Butlers would show up visitors who arrived punctually, while tardier guests could expect nothing more than being shown in, shown through, or, for the unpardonably late, shown sideways. (Which is to say, crabwise, through the tradesman’s entrance.)
A baronet was a baron who had been partially refunded. The precise percentage varied depending on title and estate retained, less legal fees.
Tweed manufacturers of the era maintained strict chromatic standards. Controversially, the precise ‘ruddy tint’ worn by Sir Henry here had no official designation, being most closely approximated as the colour a gentleman goes when he has recently argued with a horse.
A ‘weather-beaten’ appearance was a much sought-after quality in Victorian personal notices, often listed alongside such traits as ‘has all original teeth’ and ‘not yet implicated in a canal death’.
This is how Holmes’ services were most often described in London Tradesman Guides of the era: ‘Thinks out little puzzles. Violin accompaniment. Adequate parking.’
Prayers, genuflections, and other liturgical instructions were invoked for the most common of activities in the latter half of the nineteenth century, including, but not limited to, the taking of seats, the hailing of a hansom cab and the returning of an umbrella.
‘Jokes’ or ‘humorous entreaties’, as they were more commonly known, were a relatively recent intrusion upon polite society, having been formally codified by the Royal Society for the Advancement of Levity in 1887, and Sir Henry’s lack of certainty on the matter is therefore entirely well earned.
The minimum legal requirements for a document to qualify as a letter under the 1741 British Postal Act included the minimum of one (1) postage stamp, one (1) envelope, one (1) ‘holiday posting card’ or nine (9) legible words in English or other Colonial language. Sir Henry would have been well abreast of these stipulations.
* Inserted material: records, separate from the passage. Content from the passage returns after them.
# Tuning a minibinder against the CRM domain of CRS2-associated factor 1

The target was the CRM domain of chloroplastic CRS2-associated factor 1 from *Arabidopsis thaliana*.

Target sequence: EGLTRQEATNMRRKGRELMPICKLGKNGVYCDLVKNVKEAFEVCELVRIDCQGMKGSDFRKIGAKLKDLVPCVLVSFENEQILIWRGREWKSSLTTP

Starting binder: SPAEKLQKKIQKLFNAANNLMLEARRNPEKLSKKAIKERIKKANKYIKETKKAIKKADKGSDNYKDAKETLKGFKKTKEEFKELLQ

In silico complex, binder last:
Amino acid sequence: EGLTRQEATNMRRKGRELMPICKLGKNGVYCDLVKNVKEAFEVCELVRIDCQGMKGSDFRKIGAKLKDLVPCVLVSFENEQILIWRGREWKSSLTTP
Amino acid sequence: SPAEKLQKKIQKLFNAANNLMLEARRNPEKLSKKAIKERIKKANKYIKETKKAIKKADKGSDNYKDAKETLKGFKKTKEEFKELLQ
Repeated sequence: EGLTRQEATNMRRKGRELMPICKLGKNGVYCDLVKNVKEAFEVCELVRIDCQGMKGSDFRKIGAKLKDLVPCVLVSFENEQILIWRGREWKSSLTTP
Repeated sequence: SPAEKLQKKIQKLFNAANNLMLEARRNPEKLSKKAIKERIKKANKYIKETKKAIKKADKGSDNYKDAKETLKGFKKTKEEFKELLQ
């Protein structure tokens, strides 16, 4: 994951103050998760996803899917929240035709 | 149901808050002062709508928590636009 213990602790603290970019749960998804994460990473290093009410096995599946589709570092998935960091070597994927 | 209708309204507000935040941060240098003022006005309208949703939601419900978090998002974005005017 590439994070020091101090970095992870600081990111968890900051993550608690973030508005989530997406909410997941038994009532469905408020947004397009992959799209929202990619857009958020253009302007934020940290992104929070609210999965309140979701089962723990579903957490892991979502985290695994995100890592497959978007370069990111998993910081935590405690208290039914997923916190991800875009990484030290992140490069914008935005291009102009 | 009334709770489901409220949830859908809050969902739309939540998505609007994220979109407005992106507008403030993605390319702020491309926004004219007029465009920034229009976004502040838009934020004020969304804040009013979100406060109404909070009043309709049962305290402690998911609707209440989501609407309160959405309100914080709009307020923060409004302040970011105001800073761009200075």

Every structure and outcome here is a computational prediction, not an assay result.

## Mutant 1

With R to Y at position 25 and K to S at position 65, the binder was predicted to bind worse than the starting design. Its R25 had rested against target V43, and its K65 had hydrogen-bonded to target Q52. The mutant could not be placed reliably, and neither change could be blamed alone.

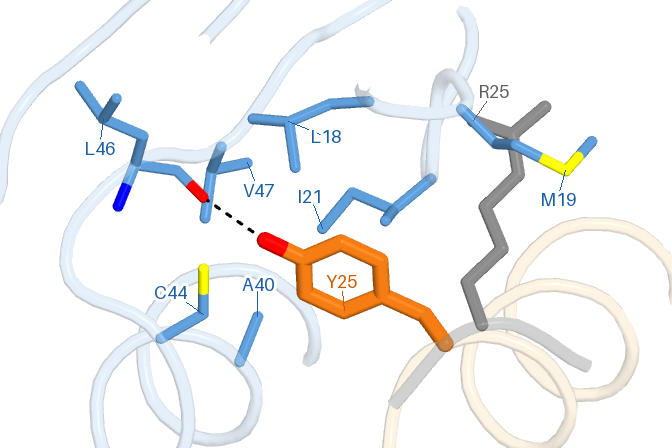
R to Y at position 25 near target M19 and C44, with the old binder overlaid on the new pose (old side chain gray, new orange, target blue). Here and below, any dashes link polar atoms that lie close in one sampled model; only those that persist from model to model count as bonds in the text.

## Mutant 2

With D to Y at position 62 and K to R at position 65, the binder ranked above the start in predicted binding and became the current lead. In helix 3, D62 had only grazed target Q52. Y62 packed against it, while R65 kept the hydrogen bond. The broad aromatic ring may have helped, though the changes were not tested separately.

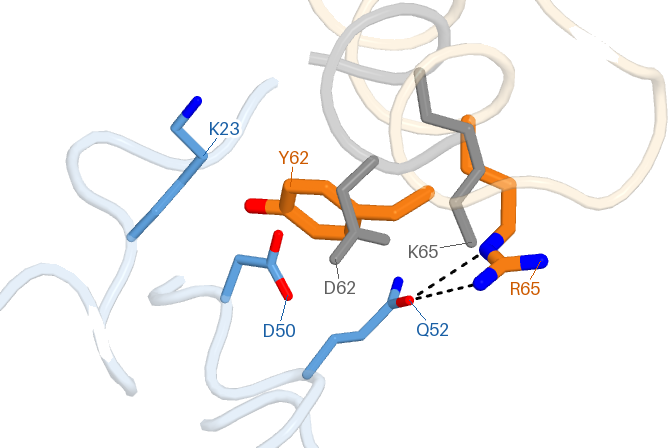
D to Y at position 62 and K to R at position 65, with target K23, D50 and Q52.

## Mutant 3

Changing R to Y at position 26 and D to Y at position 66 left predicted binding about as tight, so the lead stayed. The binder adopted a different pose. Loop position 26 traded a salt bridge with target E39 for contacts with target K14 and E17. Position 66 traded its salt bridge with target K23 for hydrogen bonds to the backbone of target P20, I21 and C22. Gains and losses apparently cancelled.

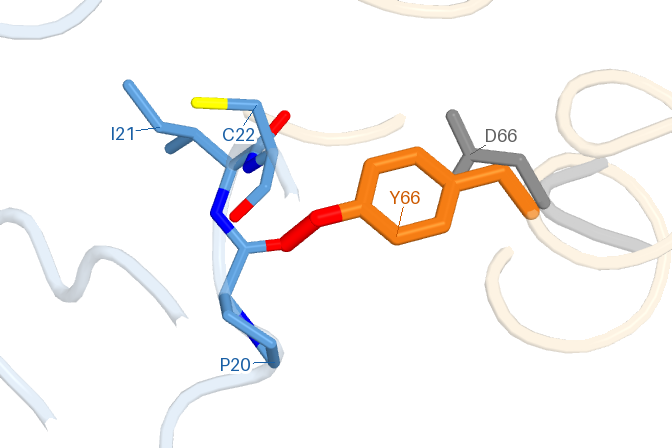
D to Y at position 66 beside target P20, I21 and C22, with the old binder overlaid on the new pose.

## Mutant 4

Holmes scholars widely believe that ‘printed in rough characters’ is a typo, and that this is meant to read ‘printed by rough characters’, a sly dig at the unsavoury inhabitants of the Northumberland Hotel, a location in which Conan Doyle was infamously relieved of his belongings by the hotel’s morally provisional guests, who made off with both his favourite pipe and one of his travelling companions.